**WHAT YOU WILL DO**
Each line from the first down to the one containing "What do Lys48Glu" should be returned exactly as it appears below.

**LISTED ENTRIES**

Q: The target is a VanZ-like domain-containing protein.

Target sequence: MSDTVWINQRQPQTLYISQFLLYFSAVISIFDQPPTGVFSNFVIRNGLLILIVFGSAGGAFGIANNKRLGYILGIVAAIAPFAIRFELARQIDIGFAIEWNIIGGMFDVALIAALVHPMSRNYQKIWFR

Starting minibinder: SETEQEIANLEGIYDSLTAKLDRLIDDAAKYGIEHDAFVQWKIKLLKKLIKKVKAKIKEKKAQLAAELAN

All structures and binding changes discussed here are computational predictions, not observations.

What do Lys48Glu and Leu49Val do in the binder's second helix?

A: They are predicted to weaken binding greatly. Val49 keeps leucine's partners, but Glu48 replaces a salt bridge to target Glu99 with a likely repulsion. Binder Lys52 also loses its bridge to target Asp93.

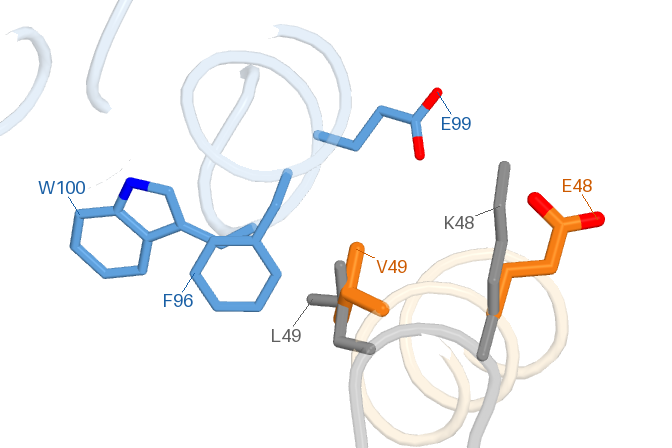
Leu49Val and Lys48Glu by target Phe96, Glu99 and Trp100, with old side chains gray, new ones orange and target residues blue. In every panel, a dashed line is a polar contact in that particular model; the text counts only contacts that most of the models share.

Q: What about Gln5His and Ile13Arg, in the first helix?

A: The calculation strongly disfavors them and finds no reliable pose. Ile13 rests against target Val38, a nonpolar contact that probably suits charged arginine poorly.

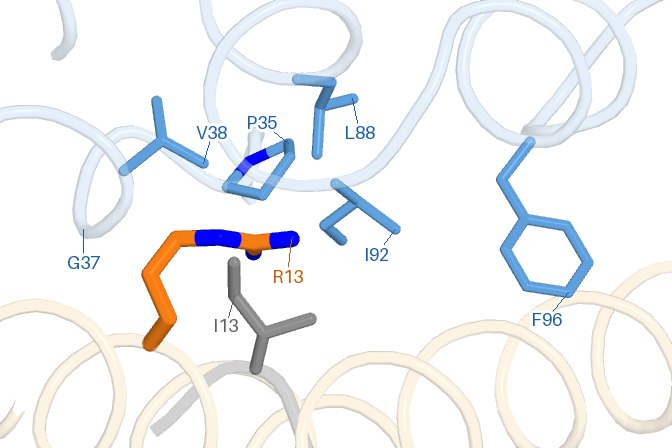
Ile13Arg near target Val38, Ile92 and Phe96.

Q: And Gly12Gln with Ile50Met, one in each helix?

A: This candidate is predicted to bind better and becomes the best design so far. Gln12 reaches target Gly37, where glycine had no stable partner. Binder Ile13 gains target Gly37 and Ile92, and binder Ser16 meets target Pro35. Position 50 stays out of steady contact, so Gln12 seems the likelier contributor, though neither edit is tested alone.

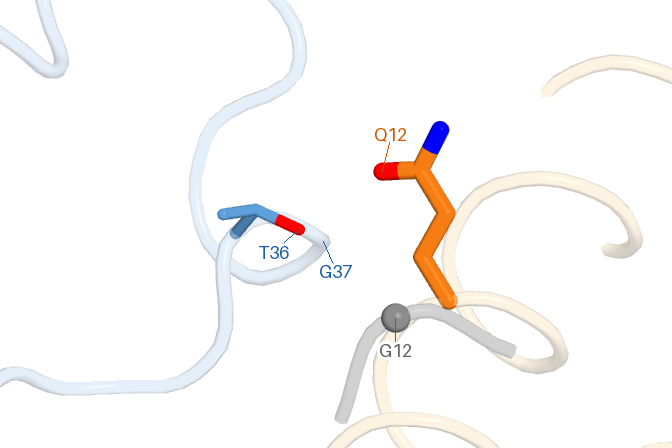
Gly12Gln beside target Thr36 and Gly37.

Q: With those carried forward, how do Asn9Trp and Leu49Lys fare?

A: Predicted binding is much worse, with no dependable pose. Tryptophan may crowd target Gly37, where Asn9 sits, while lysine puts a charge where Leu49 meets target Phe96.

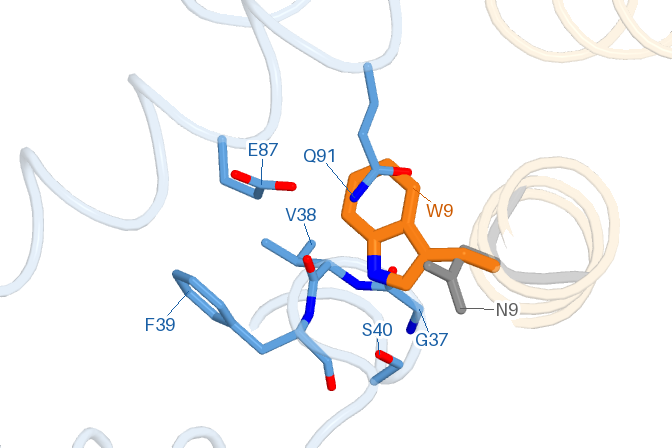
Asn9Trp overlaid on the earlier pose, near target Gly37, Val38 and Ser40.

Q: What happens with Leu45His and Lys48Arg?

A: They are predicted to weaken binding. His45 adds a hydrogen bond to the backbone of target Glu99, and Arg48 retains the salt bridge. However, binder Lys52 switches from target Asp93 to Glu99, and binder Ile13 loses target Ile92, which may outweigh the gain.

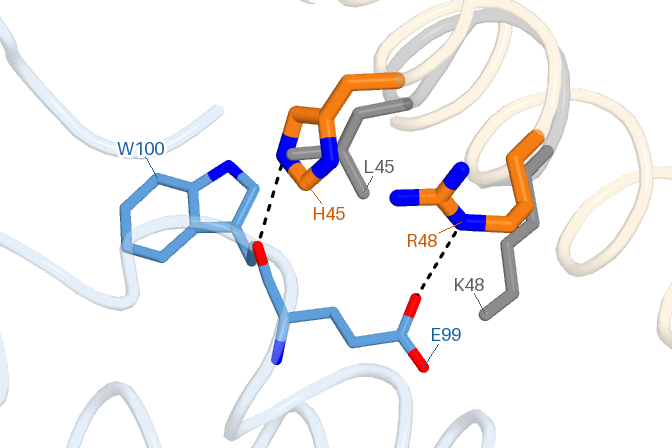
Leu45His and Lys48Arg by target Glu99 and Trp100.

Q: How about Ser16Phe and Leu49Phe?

**REPLY**
Q: The target is a VanZ-like domain-containing protein.

Target sequence: MSDTVWINQRQPQTLYISQFLLYFSAVISIFDQPPTGVFSNFVIRNGLLILIVFGSAGGAFGIANNKRLGYILGIVAAIAPFAIRFELARQIDIGFAIEWNIIGGMFDVALIAALVHPMSRNYQKIWFR

Starting minibinder: SETEQEIANLEGIYDSLTAKLDRLIDDAAKYGIEHDAFVQWKIKLLKKLIKKVKAKIKEKKAQLAAELAN

All structures and binding changes discussed here are computational predictions, not observations.

What do Lys48Glu and Leu49Val do in the binder's second helix?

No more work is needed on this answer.